The genetic variant serves as a fundamental biomarker for disease management, while the gene becomes the molecular target for treatment and therapeutic research focused on the underlying pathophysiological process of the disease. What does this mean, and how does it apply to the entire continuum of illness and medical care for PLWRD?

Here are some key elements to consider:

(a) When diagnosing a patient whose clinical presentation and history suggest a rare disease, especially if a genetic basis is suspected, it is crucial to identify the pathogenic genetic variant(s) that cause the disease. This identification provides a definitive etiological diagnosis. Genomic analysis, supported when necessary by multi-omics approaches, can facilitate this process.

Next-generation DNA sequencing (DNA-seq), whether short or long reads, of the exome or genome, combined with RNA-seq and methylation profiles related to neurodevelopmental genetic syndromes (DNAm), enables diagnostic rates of approximately 50 percent of patients. As new biological insights and multi-omics knowledge continue to grow, this rate is expected to increase.

(b) Genes and the biological and biochemical pathways they participate in are therapeutic targets. This allows for the development of new genetic or pharmacological treatments aimed at specific targets. Notable examples include antisense oligonucleotide therapy and gene therapy for spinal muscular atrophy and drug repurposing strategies for Menkes disease.

(c) In reproductive medicine, studying genetic variants enables secondary prevention of having children affected by serious rare diseases. For couples with a family history of a rare monogenic or Mendelian disease, particularly those that manifest in childhood, pre-implantation genetic diagnosis or prenatal diagnosis of the pathogenic variant can be offered. The last can be done using fetal DNA obtained through chorionic villus sampling or amniocentesis. Currently, the analysis of circulating fetal DNA in maternal blood is primarily applied to identify chromosomal and genomic syndromes.

Additionally, there has been a rise in studies utilizing genomic analysis in newborn screenings, complementing traditional biochemical methods. This is particularly beneficial for rare diseases that lack biochemical, endocrinological, hematological or immunological markers, as genomic variant analysis may be the only available biomarker for many conditions. For recessive diseases, whether autosomal or X-linked, systematic screening of carriers in the general population can facilitate primary prevention.

(d) Finally, the availability of the genetic variant(s) in a patient and his/her family, along with family history, allows for more accurate and targeted genetic counseling.

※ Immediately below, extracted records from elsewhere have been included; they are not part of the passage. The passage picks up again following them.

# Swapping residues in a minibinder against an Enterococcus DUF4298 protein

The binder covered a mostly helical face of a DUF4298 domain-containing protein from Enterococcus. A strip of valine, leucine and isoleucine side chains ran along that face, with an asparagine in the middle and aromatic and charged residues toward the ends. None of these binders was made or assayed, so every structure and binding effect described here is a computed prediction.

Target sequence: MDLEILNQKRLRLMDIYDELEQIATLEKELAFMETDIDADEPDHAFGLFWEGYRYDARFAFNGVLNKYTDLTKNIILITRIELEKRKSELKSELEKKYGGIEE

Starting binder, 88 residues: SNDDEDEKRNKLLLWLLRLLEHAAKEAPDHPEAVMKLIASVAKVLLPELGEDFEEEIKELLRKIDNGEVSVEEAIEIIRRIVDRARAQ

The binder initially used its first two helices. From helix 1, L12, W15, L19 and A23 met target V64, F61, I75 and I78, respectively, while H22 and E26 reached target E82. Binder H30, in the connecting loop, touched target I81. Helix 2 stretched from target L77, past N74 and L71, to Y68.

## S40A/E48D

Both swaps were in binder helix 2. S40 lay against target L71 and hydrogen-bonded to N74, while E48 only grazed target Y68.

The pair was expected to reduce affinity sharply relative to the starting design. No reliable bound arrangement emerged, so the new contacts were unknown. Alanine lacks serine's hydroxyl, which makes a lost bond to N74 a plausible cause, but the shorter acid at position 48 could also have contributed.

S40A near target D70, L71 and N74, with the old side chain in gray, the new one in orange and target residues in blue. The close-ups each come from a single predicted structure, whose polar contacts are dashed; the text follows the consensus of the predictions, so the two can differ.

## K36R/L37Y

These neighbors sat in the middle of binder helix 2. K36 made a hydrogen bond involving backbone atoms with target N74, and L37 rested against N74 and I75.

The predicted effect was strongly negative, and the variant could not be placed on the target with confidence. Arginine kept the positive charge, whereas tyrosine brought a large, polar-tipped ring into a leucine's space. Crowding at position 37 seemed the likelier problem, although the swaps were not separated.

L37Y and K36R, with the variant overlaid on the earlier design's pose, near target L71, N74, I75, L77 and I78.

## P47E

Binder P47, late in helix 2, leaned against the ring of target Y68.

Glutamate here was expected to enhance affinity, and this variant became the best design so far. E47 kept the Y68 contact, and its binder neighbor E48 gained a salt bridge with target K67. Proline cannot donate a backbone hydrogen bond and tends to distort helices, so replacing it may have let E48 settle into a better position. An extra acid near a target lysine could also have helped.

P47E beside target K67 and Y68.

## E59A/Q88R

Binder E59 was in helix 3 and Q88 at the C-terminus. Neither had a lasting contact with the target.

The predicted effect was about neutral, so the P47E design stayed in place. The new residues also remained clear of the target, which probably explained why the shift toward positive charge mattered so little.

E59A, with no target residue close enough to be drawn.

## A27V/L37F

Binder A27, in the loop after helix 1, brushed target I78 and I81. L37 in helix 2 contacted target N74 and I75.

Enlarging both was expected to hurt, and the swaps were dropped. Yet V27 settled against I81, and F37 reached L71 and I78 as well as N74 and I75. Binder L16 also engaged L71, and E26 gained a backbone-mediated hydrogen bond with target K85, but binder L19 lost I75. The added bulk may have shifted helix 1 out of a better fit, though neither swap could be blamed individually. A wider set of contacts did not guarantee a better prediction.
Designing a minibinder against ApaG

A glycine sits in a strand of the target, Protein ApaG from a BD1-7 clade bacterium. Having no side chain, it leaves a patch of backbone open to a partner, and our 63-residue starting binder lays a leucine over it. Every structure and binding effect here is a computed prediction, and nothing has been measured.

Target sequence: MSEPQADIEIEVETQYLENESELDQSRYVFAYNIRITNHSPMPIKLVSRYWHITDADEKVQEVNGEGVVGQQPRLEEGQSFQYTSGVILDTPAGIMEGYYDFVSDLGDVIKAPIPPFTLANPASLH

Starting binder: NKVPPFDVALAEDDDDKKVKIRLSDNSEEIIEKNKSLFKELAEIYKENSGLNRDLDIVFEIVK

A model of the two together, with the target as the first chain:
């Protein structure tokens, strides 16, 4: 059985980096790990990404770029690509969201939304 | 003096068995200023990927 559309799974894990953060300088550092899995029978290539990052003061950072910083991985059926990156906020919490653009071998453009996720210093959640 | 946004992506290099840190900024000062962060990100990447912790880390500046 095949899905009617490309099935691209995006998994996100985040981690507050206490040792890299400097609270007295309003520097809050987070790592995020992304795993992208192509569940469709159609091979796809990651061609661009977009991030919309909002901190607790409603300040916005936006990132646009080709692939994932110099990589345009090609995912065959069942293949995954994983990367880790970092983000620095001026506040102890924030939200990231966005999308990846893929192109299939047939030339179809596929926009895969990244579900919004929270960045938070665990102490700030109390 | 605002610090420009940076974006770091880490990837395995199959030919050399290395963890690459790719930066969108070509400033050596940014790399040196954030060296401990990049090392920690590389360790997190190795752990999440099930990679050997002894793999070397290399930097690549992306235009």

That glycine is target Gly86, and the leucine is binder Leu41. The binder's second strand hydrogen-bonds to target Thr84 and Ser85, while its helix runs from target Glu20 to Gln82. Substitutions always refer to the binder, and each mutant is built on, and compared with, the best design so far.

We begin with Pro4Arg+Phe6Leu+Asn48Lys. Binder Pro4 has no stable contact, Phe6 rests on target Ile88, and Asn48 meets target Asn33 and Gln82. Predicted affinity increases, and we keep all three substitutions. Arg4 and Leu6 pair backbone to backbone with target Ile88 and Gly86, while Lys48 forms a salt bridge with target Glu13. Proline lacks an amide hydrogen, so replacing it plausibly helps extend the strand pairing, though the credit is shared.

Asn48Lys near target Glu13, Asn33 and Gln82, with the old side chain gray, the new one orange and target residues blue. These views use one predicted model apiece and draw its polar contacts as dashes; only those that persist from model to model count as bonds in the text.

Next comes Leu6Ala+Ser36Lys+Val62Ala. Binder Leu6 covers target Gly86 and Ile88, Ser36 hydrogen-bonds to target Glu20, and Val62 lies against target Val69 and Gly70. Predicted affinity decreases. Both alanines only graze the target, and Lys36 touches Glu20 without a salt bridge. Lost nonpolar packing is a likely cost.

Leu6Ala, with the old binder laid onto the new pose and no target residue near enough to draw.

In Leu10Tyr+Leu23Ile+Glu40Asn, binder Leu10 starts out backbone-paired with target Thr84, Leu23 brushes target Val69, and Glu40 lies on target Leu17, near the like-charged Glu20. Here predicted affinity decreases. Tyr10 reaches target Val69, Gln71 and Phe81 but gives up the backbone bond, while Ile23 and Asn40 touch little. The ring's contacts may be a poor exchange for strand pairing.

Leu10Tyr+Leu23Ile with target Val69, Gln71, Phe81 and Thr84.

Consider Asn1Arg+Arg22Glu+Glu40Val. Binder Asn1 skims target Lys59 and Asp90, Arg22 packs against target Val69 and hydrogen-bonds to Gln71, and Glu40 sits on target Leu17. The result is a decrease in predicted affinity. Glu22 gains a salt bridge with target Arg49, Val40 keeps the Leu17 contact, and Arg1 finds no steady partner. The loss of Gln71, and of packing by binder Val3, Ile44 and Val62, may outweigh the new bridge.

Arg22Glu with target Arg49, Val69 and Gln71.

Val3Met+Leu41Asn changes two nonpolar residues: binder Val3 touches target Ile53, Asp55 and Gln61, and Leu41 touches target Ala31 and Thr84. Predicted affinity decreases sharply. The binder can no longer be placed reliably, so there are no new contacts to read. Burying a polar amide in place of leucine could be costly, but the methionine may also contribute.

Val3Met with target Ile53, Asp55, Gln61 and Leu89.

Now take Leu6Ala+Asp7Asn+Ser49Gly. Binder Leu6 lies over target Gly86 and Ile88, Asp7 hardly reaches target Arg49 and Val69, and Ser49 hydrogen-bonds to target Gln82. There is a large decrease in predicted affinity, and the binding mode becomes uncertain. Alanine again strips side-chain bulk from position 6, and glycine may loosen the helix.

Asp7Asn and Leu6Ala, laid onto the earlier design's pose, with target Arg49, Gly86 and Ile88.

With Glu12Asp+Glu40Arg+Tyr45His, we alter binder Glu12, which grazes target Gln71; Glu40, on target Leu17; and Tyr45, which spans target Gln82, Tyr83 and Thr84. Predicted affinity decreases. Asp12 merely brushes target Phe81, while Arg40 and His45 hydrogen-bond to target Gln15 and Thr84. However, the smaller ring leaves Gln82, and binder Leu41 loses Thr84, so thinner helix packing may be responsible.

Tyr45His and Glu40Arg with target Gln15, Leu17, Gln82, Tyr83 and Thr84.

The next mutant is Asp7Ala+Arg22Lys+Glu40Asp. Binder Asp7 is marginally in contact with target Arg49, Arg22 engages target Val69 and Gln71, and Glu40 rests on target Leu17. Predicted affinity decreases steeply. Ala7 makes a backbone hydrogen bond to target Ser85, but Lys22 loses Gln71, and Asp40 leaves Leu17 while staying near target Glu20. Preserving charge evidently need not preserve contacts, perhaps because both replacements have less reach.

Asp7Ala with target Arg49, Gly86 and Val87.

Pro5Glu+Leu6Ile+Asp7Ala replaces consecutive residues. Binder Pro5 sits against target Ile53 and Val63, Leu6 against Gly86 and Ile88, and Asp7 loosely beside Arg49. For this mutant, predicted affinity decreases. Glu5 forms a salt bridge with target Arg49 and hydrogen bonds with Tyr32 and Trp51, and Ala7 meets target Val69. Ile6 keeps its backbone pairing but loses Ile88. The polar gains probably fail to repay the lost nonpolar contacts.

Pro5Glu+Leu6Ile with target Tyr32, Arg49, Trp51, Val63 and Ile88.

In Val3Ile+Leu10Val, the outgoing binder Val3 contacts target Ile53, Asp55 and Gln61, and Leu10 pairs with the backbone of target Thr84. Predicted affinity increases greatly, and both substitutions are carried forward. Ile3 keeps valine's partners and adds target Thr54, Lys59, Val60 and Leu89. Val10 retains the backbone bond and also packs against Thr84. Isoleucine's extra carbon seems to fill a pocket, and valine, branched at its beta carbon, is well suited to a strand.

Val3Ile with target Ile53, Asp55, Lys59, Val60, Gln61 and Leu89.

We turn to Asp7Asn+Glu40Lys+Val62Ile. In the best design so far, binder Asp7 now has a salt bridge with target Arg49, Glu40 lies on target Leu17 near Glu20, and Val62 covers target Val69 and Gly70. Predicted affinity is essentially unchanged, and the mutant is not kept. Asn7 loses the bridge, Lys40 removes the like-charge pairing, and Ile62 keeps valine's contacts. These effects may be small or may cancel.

This genetic counseling helps people understand and adapt to the medical, psychological and familial implications of genetic contributions to disease. It includes assessing the chance of disease occurrence or recurrence, education about inheritance, testing, management, prevention, resources and research and counseling to promote informed choices and adaptation to the risk or condition.

We are exploring how understanding the mechanisms by which individuals develop illnesses can be leveraged to support people living with a rare disease. This offers hope for patients and their families, and has the potential to significantly improve their lives.